TASK BRIEF
Your answer must be only the lines below from the one containing "V105G and P107A with target Lys60 and Tyr62." through the one containing "Q: And V58N with L102R?", copied exactly, with the pictures left out.

====== MATERIAL TO PROCESS ======

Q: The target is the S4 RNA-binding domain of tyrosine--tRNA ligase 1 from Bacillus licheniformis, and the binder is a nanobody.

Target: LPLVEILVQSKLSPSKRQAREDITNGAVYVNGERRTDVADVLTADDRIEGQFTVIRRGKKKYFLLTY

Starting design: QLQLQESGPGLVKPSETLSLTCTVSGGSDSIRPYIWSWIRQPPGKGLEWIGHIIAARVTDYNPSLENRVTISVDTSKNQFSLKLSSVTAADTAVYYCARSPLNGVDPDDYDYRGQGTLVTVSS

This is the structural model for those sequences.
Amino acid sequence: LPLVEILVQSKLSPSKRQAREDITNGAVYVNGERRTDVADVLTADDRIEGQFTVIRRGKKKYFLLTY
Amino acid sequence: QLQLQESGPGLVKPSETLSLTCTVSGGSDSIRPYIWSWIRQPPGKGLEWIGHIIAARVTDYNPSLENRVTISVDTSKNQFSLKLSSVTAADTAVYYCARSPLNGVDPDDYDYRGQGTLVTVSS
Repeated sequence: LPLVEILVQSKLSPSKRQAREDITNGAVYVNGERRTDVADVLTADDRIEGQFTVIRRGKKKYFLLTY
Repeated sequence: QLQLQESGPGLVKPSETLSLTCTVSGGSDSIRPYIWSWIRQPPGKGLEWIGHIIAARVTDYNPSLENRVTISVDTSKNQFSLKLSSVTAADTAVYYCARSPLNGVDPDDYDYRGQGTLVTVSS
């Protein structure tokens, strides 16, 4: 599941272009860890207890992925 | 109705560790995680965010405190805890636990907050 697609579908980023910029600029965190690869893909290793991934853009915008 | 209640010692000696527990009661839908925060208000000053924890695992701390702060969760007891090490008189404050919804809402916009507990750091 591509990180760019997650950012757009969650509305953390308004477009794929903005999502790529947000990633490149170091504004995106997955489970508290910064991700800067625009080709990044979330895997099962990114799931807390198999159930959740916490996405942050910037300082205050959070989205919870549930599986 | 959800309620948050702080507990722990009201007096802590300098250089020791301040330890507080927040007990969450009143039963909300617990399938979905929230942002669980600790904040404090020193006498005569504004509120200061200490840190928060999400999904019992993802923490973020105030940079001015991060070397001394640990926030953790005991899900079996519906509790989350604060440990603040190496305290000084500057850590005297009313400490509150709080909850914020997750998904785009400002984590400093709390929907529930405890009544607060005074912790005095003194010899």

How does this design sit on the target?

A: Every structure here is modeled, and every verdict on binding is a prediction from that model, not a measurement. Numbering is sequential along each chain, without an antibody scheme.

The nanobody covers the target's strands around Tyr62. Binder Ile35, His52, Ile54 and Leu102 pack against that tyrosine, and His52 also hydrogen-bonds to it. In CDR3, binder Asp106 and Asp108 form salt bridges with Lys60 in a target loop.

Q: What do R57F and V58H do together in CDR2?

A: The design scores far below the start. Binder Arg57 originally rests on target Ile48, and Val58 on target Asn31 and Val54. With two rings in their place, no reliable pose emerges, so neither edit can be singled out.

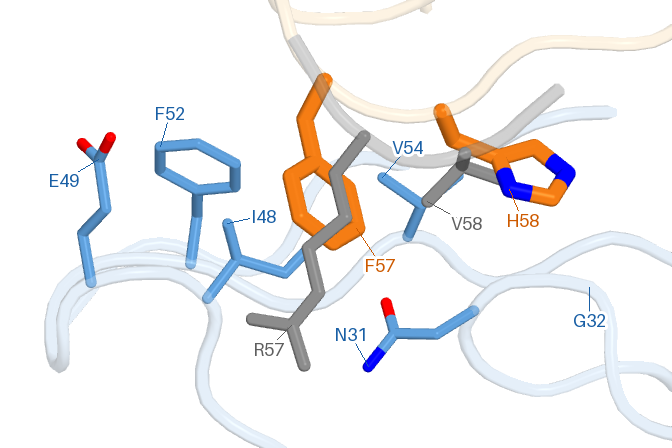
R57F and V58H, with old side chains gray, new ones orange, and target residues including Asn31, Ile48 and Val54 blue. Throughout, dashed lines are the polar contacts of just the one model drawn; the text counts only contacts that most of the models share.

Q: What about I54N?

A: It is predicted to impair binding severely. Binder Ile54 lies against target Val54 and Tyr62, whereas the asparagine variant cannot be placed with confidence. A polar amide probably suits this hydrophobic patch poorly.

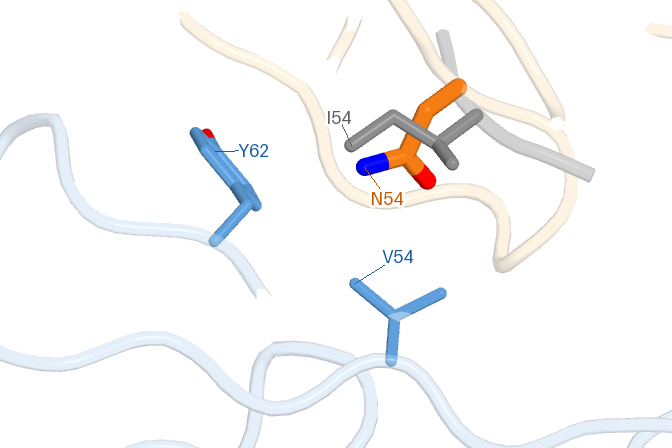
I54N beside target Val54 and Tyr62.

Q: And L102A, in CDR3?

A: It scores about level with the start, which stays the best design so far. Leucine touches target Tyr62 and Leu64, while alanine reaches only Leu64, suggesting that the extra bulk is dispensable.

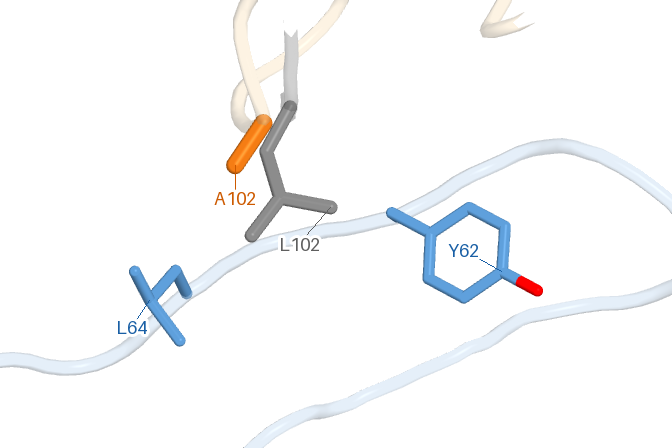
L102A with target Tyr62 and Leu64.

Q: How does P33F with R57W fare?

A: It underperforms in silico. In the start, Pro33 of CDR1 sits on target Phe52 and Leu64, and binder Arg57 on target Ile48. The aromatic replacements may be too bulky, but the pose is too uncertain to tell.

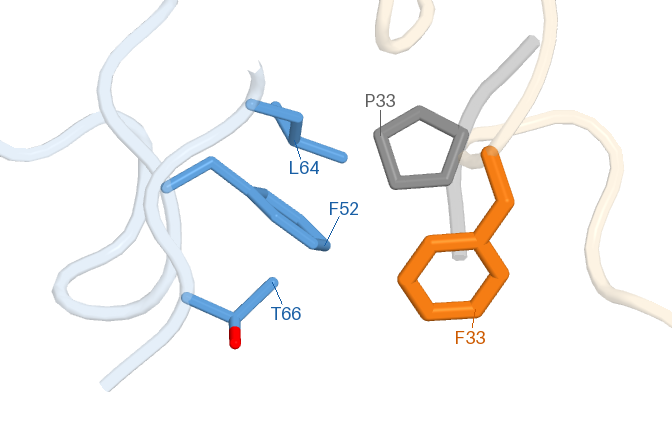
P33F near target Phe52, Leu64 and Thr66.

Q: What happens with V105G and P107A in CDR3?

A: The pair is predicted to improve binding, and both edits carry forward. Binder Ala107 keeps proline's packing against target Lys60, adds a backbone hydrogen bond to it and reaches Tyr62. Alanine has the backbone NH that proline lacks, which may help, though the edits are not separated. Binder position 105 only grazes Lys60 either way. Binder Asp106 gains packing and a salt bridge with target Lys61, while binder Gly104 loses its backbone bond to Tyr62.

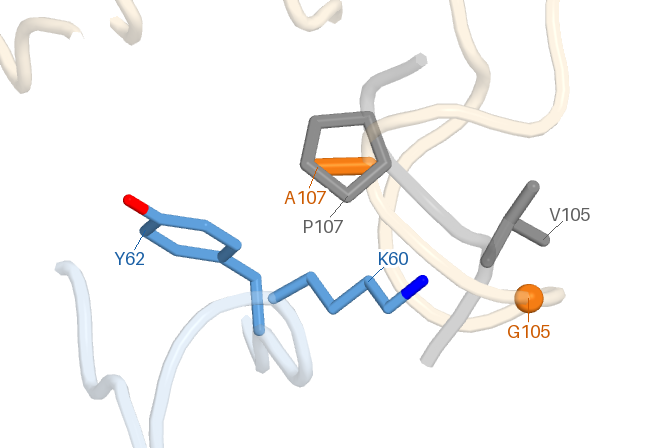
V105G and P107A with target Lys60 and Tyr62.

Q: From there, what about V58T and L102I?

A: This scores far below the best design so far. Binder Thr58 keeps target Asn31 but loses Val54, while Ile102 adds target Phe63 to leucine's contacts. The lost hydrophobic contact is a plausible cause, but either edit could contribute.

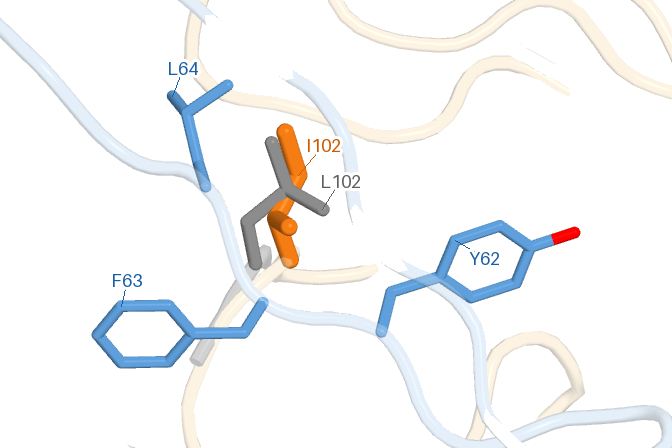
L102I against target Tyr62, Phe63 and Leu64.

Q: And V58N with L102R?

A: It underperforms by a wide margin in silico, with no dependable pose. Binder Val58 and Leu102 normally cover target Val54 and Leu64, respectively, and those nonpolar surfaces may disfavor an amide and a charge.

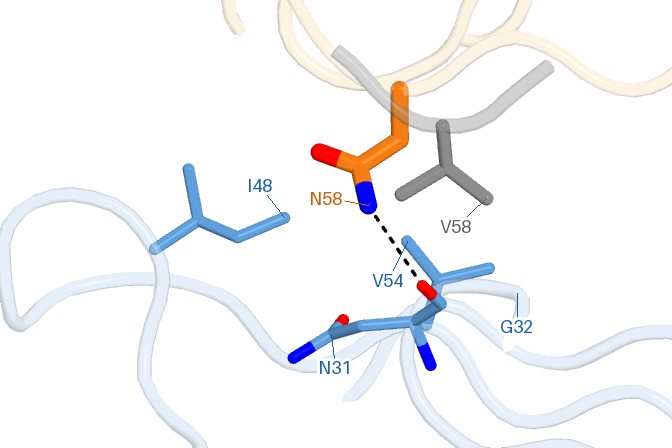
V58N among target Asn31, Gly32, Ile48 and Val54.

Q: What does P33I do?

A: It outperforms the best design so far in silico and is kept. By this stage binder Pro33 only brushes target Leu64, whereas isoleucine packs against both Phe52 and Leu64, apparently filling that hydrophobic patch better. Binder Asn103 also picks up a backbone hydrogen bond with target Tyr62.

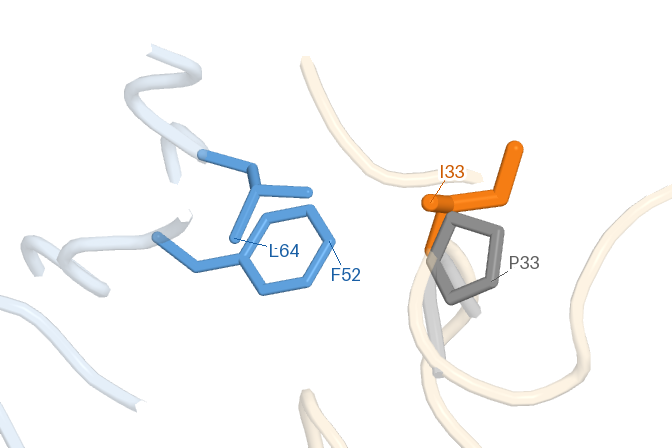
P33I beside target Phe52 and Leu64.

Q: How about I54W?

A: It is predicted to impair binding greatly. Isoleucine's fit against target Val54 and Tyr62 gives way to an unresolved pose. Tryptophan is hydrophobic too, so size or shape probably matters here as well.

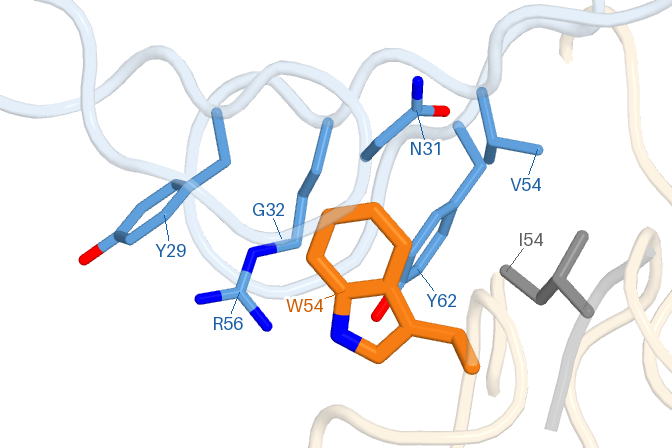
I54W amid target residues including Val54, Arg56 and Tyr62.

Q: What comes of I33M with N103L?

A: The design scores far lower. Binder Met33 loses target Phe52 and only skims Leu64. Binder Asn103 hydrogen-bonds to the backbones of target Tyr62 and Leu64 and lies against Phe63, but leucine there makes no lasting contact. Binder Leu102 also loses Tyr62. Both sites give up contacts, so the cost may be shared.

======

YOUR RESPONSE
V105G and P107A with target Lys60 and Tyr62.

Q: From there, what about V58T and L102I?

A: This scores far below the best design so far. Binder Thr58 keeps target Asn31 but loses Val54, while Ile102 adds target Phe63 to leucine's contacts. The lost hydrophobic contact is a plausible cause, but either edit could contribute.

L102I against target Tyr62, Phe63 and Leu64.

Q: And V58N with L102R?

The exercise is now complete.